Pamtseo'Ite glanced at the deadpan expression on his face.

"I am sorry. I did not know."

Ray continued to gaze out at the field of stars shining down on the green canopy of the forest.

"Don't be. You stop missing them after a while."

A long pause followed before she spoke again.

"Do you miss your home?"

Ray looked out at the stars, wondering if the little grey-blue ball was spinning out there somewhere near one of them.

"No, I can honestly say I don't miss Earth. It wasn't a nice place to live, and I expect its only gotten worse."

"What happened?"

Ray twiddled his thumbs

"It's a long story. Look, its getting late, we should head back."

Pamtseo'Ite swiveled around on the branch to face Ray and crossed her legs.

"We have time. Come, tell me."

Rays looked down past his dangling legs at the cornucopia of greenery swaying gently in the dusk breeze below. After a while, he spoke.

"It started with the water. We ran out."

Pamtseo'Ite looked at him with a puzzled expression.

"How can you run out of water? Is your home dry?"

"Not at first it wasn't.
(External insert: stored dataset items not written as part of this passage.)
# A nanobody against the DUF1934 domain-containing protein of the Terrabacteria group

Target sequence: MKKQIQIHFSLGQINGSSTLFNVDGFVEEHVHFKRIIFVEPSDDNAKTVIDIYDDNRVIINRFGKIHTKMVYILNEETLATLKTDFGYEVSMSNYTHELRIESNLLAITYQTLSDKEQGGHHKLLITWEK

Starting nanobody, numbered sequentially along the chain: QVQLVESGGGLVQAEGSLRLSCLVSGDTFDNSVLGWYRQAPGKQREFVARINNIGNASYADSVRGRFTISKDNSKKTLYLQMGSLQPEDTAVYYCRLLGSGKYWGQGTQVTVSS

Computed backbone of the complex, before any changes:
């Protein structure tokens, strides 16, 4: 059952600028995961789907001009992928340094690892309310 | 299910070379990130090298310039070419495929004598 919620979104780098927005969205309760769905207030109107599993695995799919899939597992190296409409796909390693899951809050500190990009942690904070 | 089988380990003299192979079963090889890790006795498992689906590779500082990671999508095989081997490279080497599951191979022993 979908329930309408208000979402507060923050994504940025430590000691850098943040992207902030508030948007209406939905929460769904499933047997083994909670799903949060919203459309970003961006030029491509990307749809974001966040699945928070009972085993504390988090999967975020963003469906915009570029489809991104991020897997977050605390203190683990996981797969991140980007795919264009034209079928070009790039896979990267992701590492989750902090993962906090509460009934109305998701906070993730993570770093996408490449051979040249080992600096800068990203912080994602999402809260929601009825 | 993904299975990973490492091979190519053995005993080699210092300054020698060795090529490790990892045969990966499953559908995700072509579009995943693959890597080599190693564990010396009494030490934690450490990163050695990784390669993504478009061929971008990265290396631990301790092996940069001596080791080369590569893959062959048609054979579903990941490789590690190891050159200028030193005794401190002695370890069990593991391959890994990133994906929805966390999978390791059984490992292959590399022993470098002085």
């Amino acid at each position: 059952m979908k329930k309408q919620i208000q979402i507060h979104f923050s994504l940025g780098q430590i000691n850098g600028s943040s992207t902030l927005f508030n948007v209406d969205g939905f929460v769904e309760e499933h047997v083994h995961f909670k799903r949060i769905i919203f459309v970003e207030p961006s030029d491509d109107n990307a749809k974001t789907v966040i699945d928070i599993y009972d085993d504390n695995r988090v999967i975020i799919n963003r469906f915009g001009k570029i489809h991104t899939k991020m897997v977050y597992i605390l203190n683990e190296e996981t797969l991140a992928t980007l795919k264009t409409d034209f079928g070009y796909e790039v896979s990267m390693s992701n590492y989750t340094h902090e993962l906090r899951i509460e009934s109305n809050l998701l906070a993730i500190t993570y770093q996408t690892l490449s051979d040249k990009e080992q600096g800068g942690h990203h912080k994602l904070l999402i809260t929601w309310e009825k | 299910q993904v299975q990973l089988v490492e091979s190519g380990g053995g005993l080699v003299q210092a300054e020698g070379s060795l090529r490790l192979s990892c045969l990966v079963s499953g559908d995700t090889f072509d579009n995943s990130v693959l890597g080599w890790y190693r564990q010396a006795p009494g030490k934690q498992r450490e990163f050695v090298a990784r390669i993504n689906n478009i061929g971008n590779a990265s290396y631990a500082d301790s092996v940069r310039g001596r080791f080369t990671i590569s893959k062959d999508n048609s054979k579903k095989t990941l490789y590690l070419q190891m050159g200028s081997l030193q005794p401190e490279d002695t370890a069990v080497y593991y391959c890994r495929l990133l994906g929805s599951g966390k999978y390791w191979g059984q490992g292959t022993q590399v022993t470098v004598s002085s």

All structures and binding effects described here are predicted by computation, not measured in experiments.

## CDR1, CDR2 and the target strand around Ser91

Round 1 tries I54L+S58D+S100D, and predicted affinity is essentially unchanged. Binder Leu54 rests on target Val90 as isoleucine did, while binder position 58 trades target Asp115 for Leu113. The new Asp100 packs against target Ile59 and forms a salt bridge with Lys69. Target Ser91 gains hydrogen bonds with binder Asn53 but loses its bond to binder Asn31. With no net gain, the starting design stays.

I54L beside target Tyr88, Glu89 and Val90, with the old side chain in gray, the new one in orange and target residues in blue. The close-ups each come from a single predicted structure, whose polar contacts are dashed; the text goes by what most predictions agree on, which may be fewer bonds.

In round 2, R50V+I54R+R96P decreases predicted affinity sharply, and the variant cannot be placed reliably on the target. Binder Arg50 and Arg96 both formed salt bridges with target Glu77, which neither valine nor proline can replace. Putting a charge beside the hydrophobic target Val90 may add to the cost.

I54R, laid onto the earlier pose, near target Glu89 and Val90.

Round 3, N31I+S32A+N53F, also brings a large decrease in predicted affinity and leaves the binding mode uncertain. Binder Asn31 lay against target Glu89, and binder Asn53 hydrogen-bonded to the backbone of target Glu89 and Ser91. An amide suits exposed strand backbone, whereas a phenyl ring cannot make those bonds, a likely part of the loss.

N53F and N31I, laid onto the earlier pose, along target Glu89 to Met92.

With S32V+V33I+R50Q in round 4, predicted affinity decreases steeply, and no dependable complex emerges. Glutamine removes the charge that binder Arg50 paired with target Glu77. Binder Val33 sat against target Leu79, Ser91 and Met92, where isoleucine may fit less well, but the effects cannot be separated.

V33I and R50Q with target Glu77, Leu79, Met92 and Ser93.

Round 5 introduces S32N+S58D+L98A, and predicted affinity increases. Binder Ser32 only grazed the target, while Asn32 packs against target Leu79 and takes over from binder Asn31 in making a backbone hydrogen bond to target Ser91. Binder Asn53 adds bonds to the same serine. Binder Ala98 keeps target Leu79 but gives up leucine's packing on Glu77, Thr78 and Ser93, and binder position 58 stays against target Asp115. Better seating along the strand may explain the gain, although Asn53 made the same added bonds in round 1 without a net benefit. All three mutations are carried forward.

In the beginning there was enough for everyone, and no one paid much attention to where it came from. We handed control of it over to corporations, thinking they would manage it for us, but they pumped too much, and the cycle of clean water was disrupted."

Again Pamtseo'Ite looked confused.

"Co-po-rayshuns?"

Ray clarified.

"Groups of sky people, banded together to make money at any cost."

"Eventually the clean water we had was polluted, and people began to fight over what was left. Clean water became more valuable than anything else, and people fought and died by the millions for it."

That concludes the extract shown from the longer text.